Types of Keogh plans

Qualified defined-contribution plans:

As the name suggests, in a qualified defined contribution plan, the contributions are made on a regular basis up to a limit. 

One of the two types of Keogh plans is profit-sharing plans which according to the IRS allows a business to contribute up to 100% of compensation, or $58,000 as of 2021. For this type of plan, a business does not have to generate profits to set aside money.

Compared to profit-sharing plans the money purchase plans are less flexible as they require a business to put up a fixed percentage of its income annually that is specified in plan documents. 

A business may face penalties if it changes its fixed percentage. For 2021 the contribution limit for money purchase plans is placed at 25% of annual compensation or $58,000 whichsoever is lower.

Qualified defined-benefit plans:

According to the qualified defined benefit plan the annual benefits are to be received at retirement, and these benefits depend on salary and years of employment. 

Based upon returns stated benefits and few factors, like age and expected paybacks on plan assets the contributions of the defined-benefit Keogh plans vary. 

For 2021 the topmost annual benefit was set at $230,000 or 100% of the employee’s compensation, depending on whichsoever is lower.

Pros and cons of Keogh plans

Pros:

In 1962 Congress established Keogh plans through legislation and was lead by Rep. Eugene Keogh. 

Like all other qualified retirement accounts, Keogh funds can be retrieved as early as age 59½, and withdrawals must start by the age of 72, or 70½ if you were 70½ before Jan. 1, 2020.

Cons:

Compared to Simplified Employee Pension (SEP) or 401(k) plans Keogh plans have more administrative burdens and higher upkeep costs, but the contribution limits are higher, because of which Keogh plans are more accepted option for many well-off business owners. 

As the current day tax retirement laws have not differentiated between incorporated and self-employed plan sponsors, the term Keogh plan is seldom used.

Conclusion

The tax-deferred pension plans are either defined-benefit or defined-contribution, Keogh plans are used for retirement purposes by either self-employed individuals or unincorporated businesses, Keogh plan cannot be used by independent contractors.

Profit-sharing plans are one of the two types of Keogh plans, which as of 2021grants a business to put up to 100% of compensation, or $58,000.

There are more administrative burdens and higher upkeep costs with Keogh plans compared to Simplified Employee Pension (SEP) or 401(k) plans, but Keogh plans are a popular option for many high-income business owners because the contribution limits are higher.
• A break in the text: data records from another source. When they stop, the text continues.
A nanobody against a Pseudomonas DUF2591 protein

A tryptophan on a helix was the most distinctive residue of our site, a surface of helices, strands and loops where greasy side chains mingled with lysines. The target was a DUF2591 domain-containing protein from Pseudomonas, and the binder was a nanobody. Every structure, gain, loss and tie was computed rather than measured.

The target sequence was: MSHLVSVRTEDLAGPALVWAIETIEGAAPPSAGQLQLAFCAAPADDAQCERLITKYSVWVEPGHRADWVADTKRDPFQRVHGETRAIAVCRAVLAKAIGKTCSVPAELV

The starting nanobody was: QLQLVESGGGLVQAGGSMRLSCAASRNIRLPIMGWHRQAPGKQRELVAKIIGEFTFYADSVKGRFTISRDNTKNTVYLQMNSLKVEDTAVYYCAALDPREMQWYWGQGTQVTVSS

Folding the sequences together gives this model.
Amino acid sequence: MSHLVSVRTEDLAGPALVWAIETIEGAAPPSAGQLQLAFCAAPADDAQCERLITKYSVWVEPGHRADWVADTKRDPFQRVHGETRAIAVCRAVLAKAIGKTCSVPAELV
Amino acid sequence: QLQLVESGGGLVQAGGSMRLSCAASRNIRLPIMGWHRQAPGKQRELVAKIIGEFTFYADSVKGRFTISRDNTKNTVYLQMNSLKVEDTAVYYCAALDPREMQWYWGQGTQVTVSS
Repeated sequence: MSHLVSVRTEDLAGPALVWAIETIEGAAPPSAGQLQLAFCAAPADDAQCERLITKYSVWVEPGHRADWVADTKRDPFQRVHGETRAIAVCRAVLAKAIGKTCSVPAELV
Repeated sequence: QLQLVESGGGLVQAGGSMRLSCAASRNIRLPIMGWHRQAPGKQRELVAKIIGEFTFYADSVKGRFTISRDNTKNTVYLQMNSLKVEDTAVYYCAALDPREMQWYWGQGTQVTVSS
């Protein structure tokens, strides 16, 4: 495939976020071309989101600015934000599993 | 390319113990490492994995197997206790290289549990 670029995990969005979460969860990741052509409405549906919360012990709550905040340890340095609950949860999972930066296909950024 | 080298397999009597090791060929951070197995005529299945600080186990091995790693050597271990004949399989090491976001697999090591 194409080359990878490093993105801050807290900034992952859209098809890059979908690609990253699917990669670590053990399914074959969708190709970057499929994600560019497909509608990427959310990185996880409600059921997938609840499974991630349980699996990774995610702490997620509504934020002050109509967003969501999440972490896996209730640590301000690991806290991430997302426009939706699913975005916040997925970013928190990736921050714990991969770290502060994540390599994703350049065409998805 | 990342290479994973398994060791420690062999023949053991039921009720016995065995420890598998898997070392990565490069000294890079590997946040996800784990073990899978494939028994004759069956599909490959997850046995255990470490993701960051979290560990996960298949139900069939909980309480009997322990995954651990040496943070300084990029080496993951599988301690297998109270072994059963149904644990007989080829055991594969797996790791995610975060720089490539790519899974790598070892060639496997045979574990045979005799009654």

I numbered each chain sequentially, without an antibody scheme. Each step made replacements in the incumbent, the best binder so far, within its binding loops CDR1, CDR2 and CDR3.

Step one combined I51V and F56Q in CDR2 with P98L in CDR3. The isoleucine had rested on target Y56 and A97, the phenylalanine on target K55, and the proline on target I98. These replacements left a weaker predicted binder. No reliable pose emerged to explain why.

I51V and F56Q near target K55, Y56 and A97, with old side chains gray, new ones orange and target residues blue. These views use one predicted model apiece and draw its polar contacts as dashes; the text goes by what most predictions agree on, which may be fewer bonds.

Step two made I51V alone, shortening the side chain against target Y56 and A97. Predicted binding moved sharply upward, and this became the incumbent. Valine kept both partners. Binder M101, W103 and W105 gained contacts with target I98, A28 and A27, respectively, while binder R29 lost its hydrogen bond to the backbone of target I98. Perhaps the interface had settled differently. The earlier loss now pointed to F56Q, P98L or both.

The term “Keogh plan” is rarely ever used these days because current tax retirement laws do not set apart incorporated and self-employed plan sponsors.

Amanda Byford

Amanda Byford has bought and sold many houses in the past fifteen years and is actively managing an income property portfolio consisting of multi-family properties. During the buying and selling of these properties, she has gone through several different mortgage loan transactions. This experience and knowledge have helped her develop an avenue to guide consumers to their best available option by comparing lenders through the Compare Closing business.